Vibe: Old-timers eat Reubens as day laborers nurse pints of Pabst in this haggard but welcoming room. This was a favorite haunt of Elliott Smith, and it’s easy to imagine that his old cigarette smoke still clogs the threadbare carpet. Tasseled chandeliers and old gas lanterns hang from the ceiling, and the walls are adorned with what looks like the spoils of a successful yard sale shopping spree: an empty trombone case, horseshoes, antique barbed wire, vintage Saltine cans and dusty bottles of gin. A Christmas tree, strung with red and silver tinsel, lurks by the front window. My Father’s Place is open 365 days a year, from 7 am to 2:30 am (we’d suggest they clean the grease traps during the four-and-a-half hours they’re closed each night, but that recommendation would probably fall on deaf ears), so this is your destination for late-night holiday boozing or for drinking away a hangover. With pinball machines, Big Buck Hunter, video poker and pool, it's like a lowbrow Las Vegas, with a jukebox that plays a mix of Dean Martin, the Rolling Stones, Steve Miller Band and un-Shazam-able hip-hop.

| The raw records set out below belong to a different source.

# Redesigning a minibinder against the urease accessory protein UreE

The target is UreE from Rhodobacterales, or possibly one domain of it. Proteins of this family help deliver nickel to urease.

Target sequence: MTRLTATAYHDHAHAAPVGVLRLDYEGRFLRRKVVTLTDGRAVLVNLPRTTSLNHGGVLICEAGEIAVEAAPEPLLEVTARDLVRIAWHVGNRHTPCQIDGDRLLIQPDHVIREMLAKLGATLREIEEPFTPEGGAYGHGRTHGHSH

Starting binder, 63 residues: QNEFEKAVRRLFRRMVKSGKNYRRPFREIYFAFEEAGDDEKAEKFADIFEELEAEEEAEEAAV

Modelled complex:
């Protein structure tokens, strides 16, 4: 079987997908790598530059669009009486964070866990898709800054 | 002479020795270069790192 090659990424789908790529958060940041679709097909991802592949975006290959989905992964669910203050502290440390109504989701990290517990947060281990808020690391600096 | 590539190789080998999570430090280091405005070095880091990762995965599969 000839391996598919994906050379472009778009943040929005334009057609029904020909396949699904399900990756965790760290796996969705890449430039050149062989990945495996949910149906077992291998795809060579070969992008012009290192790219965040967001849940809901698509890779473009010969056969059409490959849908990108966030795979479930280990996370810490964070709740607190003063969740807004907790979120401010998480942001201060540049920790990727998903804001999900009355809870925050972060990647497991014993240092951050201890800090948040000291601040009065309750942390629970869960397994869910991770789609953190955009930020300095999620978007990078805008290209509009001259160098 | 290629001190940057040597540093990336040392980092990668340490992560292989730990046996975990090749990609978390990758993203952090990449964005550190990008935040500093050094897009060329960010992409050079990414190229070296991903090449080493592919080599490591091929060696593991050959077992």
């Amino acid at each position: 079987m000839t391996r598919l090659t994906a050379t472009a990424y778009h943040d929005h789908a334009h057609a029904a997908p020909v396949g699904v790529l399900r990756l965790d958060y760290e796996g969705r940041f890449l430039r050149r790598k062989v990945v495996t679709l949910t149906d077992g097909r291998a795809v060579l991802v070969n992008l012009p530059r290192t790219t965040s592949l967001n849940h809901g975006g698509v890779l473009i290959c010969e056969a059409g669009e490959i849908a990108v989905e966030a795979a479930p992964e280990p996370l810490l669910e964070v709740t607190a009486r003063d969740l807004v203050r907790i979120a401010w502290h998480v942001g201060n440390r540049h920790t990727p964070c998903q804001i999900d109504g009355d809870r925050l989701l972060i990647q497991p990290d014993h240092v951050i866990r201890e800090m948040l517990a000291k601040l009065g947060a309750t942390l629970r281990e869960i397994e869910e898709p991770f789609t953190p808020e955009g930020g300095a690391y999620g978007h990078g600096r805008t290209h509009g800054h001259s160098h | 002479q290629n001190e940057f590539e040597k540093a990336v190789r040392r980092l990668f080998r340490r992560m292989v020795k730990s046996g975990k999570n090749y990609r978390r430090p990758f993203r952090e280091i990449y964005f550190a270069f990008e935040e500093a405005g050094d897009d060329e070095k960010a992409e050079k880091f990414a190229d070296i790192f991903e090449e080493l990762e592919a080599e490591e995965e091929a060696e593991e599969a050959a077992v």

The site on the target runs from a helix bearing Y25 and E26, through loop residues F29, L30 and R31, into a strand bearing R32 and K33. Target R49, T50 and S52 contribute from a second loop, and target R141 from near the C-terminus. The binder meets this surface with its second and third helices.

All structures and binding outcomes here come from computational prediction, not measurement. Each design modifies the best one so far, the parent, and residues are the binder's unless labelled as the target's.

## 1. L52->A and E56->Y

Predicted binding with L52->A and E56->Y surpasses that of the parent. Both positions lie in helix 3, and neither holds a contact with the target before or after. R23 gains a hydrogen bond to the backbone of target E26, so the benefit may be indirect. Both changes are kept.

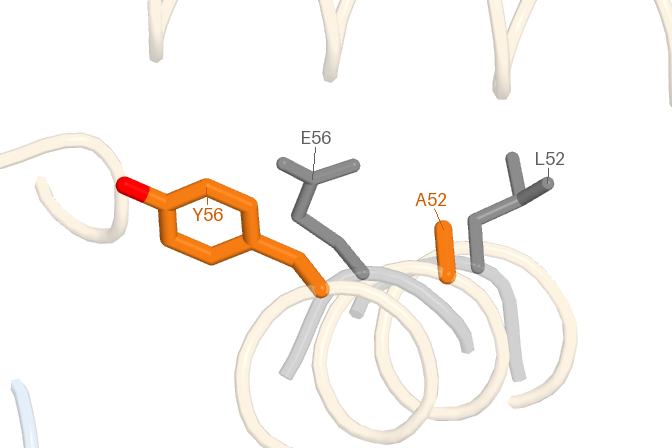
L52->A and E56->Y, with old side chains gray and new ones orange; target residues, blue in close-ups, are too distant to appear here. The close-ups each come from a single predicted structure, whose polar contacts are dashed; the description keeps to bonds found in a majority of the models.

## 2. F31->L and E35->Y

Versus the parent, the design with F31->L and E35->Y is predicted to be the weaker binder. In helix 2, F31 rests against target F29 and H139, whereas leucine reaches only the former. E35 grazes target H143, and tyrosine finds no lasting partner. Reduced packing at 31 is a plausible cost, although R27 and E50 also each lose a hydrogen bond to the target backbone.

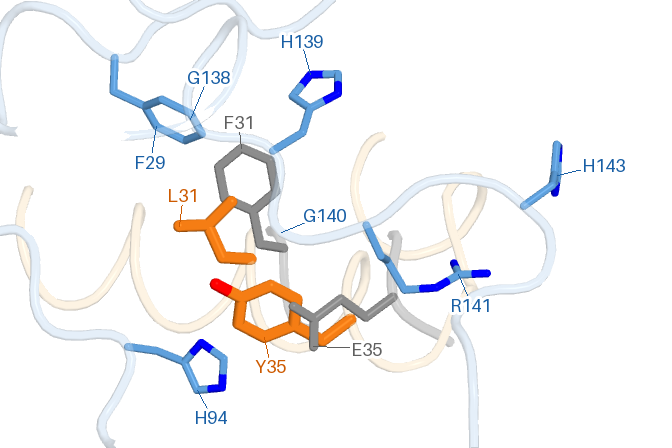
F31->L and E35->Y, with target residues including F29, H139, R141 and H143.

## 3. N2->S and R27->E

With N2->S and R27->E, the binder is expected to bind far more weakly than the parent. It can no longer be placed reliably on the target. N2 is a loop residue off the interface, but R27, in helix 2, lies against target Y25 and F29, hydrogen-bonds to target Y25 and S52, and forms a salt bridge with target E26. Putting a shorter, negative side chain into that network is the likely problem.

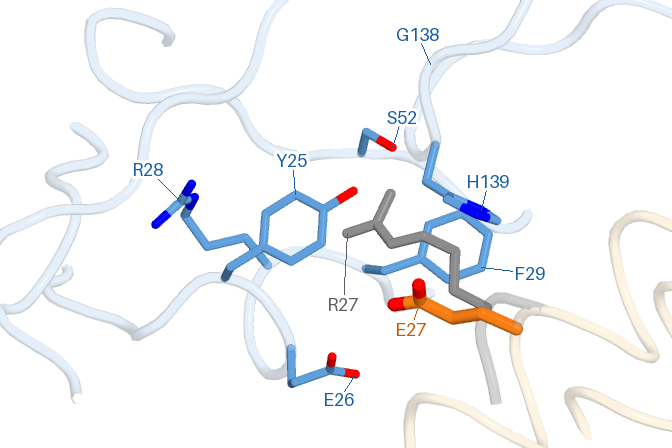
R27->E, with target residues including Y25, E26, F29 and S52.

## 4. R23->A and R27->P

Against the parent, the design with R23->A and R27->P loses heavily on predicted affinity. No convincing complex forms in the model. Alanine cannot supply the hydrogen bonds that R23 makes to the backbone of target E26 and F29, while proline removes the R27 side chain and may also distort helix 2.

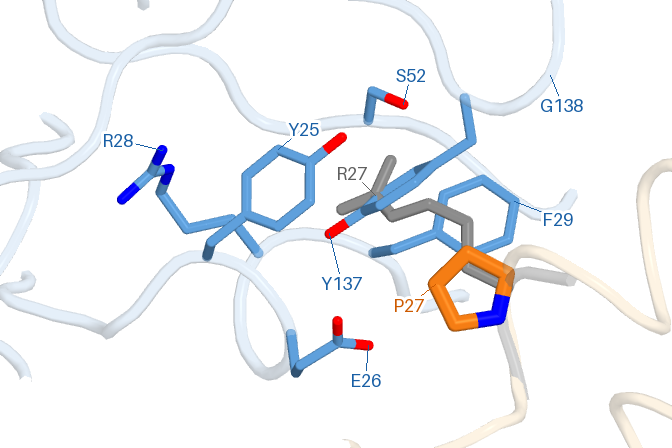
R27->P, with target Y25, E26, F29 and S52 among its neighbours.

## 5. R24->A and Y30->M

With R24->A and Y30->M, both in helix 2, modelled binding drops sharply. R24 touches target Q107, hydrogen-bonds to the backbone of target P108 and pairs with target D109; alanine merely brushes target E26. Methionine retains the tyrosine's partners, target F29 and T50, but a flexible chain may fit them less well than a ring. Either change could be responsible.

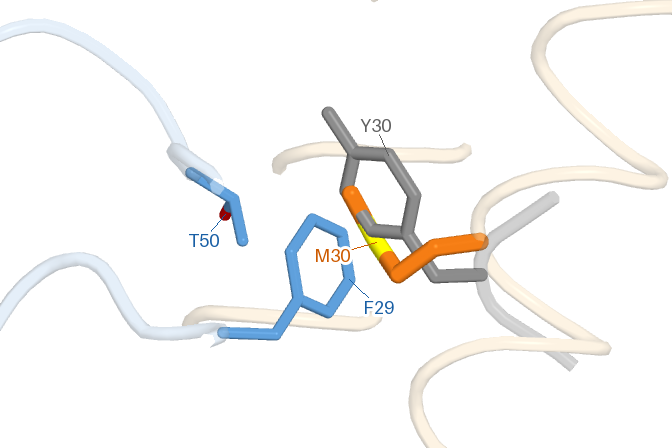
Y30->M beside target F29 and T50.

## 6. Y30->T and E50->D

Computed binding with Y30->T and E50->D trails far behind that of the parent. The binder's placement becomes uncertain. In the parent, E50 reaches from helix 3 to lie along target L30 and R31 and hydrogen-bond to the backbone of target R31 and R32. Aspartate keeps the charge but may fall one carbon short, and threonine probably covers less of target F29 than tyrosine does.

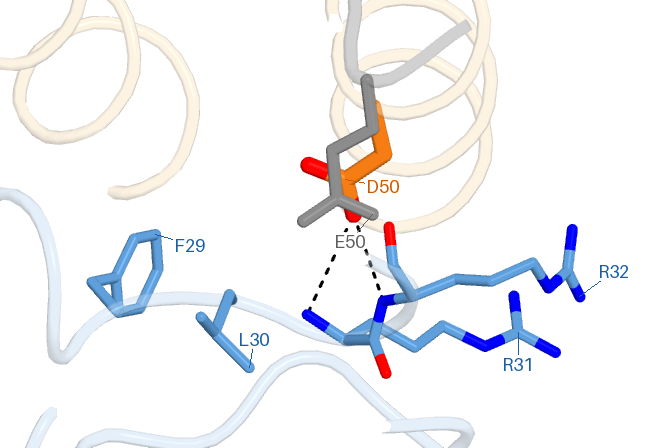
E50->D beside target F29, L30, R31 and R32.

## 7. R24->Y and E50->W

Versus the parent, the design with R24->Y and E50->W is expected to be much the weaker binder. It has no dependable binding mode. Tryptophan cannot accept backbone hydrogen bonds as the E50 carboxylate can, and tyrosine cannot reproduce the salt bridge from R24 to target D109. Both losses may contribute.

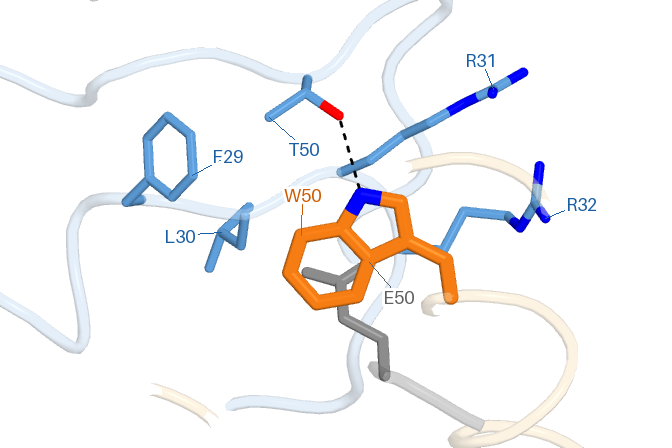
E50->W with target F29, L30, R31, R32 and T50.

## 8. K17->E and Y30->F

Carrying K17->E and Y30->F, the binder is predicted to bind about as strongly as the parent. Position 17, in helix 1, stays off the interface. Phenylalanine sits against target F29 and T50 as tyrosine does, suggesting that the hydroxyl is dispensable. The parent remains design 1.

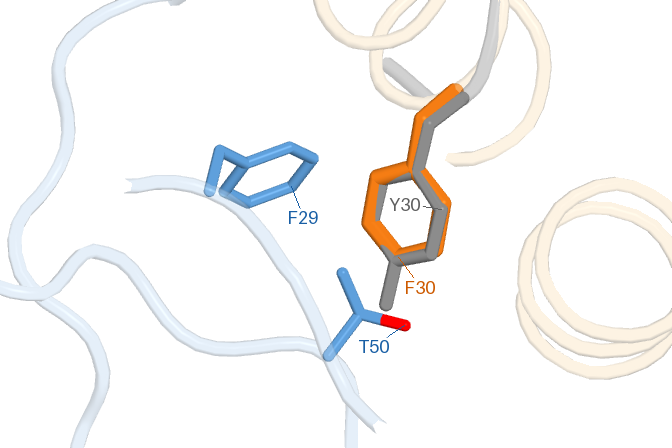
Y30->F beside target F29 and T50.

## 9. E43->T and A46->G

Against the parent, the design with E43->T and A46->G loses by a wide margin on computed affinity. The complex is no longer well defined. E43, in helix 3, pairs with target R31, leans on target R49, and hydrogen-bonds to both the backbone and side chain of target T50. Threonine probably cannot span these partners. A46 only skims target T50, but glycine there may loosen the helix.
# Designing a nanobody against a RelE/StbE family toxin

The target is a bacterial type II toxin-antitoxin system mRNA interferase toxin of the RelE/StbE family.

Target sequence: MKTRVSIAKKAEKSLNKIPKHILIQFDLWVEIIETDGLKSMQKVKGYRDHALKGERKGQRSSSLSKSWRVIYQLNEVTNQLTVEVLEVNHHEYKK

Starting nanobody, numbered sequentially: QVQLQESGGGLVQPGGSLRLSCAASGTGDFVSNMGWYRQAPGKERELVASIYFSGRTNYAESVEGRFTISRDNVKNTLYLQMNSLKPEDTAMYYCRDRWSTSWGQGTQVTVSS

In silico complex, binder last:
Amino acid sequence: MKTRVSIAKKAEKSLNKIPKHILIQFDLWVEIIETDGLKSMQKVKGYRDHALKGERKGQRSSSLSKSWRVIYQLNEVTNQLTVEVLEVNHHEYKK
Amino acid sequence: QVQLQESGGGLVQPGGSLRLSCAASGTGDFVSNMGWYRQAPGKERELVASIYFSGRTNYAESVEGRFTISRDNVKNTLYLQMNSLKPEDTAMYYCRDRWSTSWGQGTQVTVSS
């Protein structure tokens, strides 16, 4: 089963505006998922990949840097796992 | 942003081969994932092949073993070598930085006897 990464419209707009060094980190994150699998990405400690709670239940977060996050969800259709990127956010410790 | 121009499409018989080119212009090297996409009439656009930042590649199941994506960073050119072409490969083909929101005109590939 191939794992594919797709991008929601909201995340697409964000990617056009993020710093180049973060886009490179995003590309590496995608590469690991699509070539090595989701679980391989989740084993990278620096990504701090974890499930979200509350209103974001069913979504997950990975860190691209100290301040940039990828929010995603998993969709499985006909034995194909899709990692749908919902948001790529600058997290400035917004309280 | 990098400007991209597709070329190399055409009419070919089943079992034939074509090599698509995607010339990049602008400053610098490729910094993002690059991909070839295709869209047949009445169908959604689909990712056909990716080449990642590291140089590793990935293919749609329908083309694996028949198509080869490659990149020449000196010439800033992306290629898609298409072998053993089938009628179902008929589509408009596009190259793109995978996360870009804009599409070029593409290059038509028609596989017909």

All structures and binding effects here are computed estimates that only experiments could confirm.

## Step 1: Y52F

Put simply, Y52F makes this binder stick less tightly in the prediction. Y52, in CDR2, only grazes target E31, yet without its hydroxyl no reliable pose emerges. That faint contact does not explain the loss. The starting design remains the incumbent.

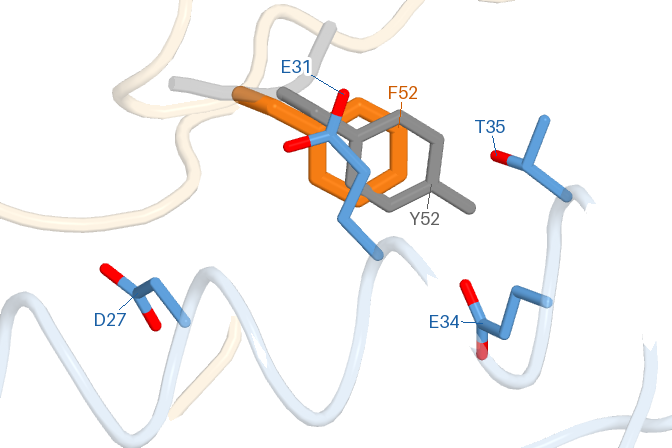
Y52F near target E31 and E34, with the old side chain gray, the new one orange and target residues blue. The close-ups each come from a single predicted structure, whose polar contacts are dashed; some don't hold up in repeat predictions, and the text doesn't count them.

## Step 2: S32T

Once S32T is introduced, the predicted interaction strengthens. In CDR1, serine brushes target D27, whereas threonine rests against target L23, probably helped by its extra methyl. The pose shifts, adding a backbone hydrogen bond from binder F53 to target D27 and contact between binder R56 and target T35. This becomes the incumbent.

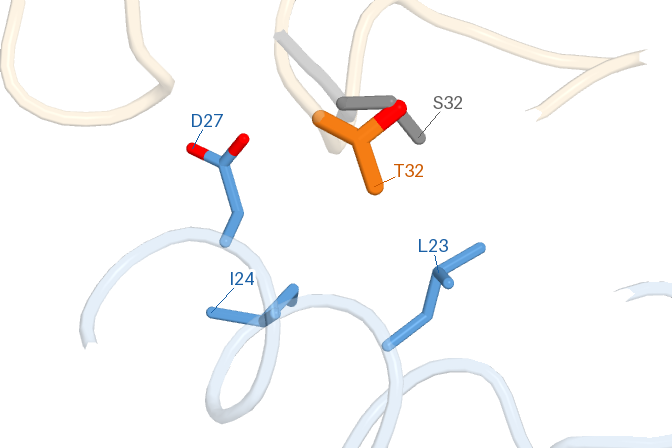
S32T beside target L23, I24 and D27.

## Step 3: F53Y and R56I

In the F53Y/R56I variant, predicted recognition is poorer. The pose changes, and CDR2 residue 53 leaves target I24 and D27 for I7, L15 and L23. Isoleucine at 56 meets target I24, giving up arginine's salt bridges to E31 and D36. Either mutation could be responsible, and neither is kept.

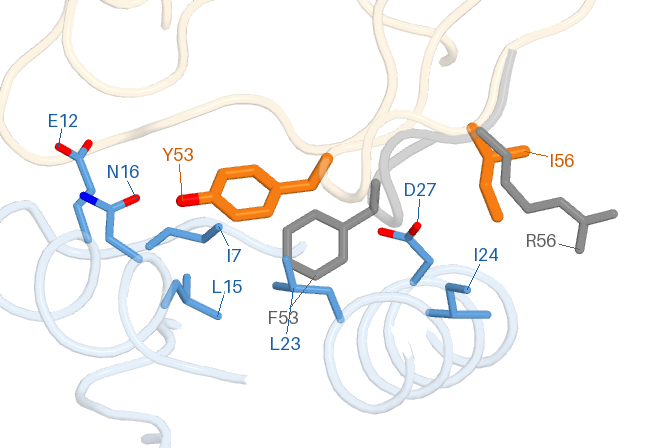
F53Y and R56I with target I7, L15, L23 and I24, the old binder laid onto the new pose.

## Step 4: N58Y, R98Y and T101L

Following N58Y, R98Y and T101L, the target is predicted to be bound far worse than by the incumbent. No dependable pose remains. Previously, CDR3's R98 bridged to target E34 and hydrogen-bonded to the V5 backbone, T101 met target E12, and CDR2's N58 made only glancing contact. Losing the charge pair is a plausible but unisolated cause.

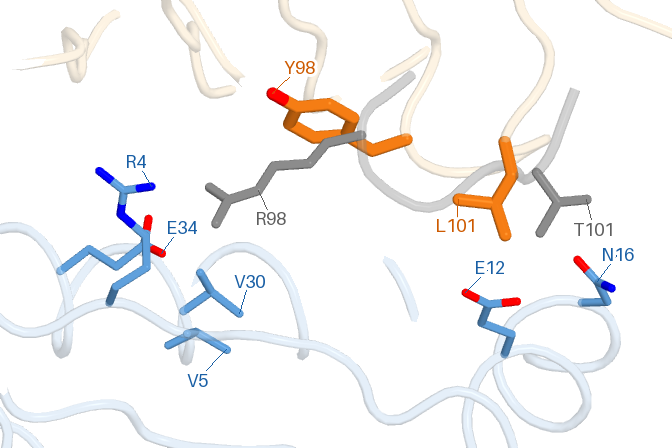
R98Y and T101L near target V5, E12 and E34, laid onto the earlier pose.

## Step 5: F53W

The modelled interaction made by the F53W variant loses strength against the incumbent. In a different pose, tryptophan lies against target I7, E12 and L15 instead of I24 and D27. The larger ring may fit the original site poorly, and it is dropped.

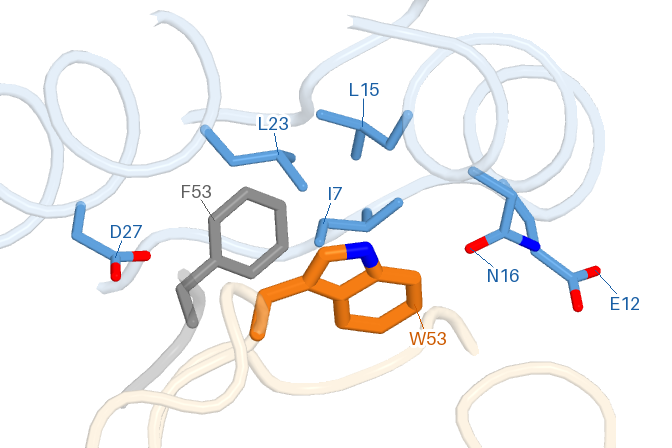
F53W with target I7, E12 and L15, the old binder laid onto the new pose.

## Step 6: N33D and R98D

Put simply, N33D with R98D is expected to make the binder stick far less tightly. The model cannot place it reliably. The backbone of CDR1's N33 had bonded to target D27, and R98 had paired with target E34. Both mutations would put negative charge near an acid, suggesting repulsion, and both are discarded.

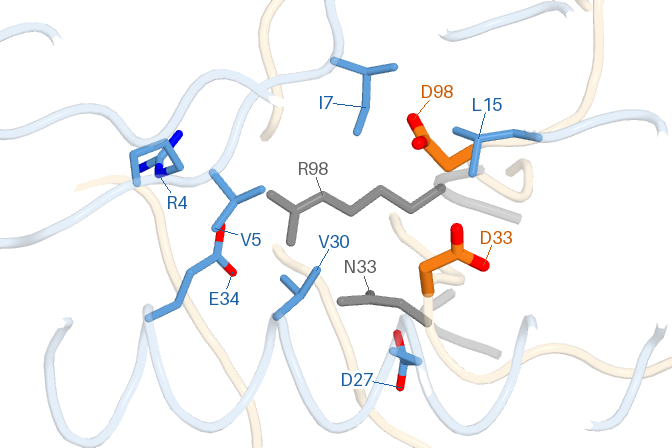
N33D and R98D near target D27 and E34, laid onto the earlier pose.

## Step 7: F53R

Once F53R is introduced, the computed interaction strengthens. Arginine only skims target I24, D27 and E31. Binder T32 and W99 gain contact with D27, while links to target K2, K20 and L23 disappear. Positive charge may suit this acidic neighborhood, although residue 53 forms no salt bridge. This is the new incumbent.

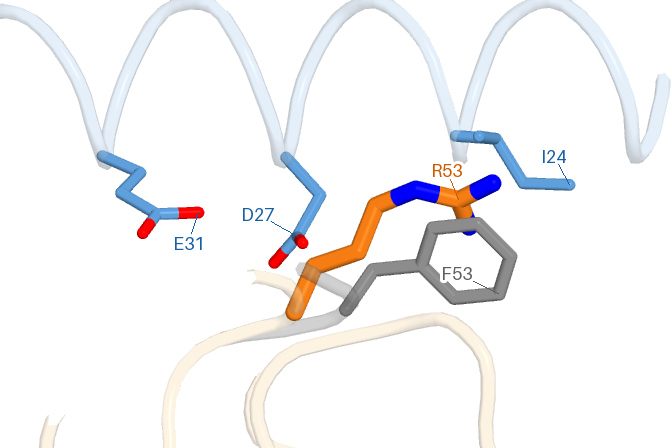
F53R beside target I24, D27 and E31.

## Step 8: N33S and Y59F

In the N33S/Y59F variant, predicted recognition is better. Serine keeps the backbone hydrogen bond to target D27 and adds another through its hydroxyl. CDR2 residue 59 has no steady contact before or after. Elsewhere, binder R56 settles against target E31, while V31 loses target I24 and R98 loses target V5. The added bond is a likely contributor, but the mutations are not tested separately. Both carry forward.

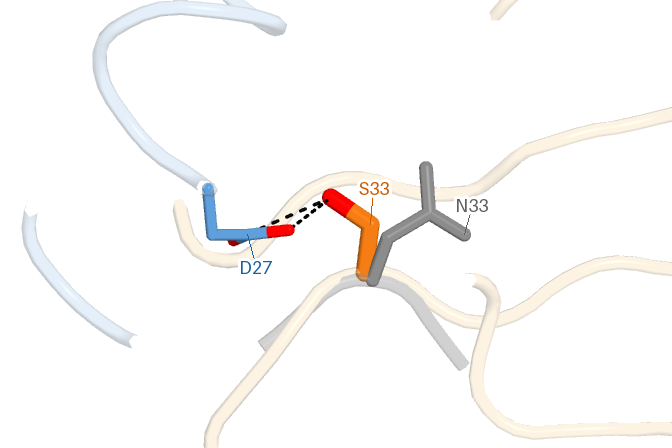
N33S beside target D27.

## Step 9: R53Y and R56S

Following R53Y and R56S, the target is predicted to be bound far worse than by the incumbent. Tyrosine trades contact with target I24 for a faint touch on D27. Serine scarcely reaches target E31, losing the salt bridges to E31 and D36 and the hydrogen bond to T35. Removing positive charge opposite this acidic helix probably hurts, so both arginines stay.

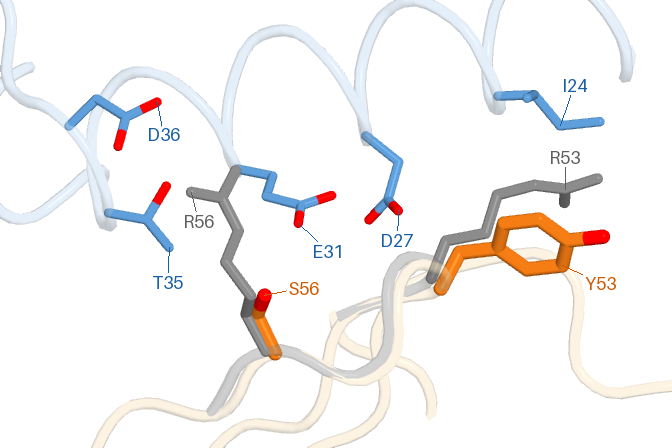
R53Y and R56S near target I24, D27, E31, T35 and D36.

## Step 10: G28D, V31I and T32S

Grub: An unstinting parade of grease-bombs. Play it safe. We were feeling adventurous and came to regret ordering a combo scramble (a mess of eggs, undercooked veggies and salty meats, $9) as well as—heaven help us—a chicken fry delight ($8), a slab of liberally-peppered chicken fried steak buried beneath a wobbly blanket of country gravy that had the consistency of lumpy pudding. Even so, it feels churlish to complain too much about these dishes or about the soggy hashbrowns, dry biscuits or Bisquick-mix pancakes. After all, this isn’t My Mother’s Place.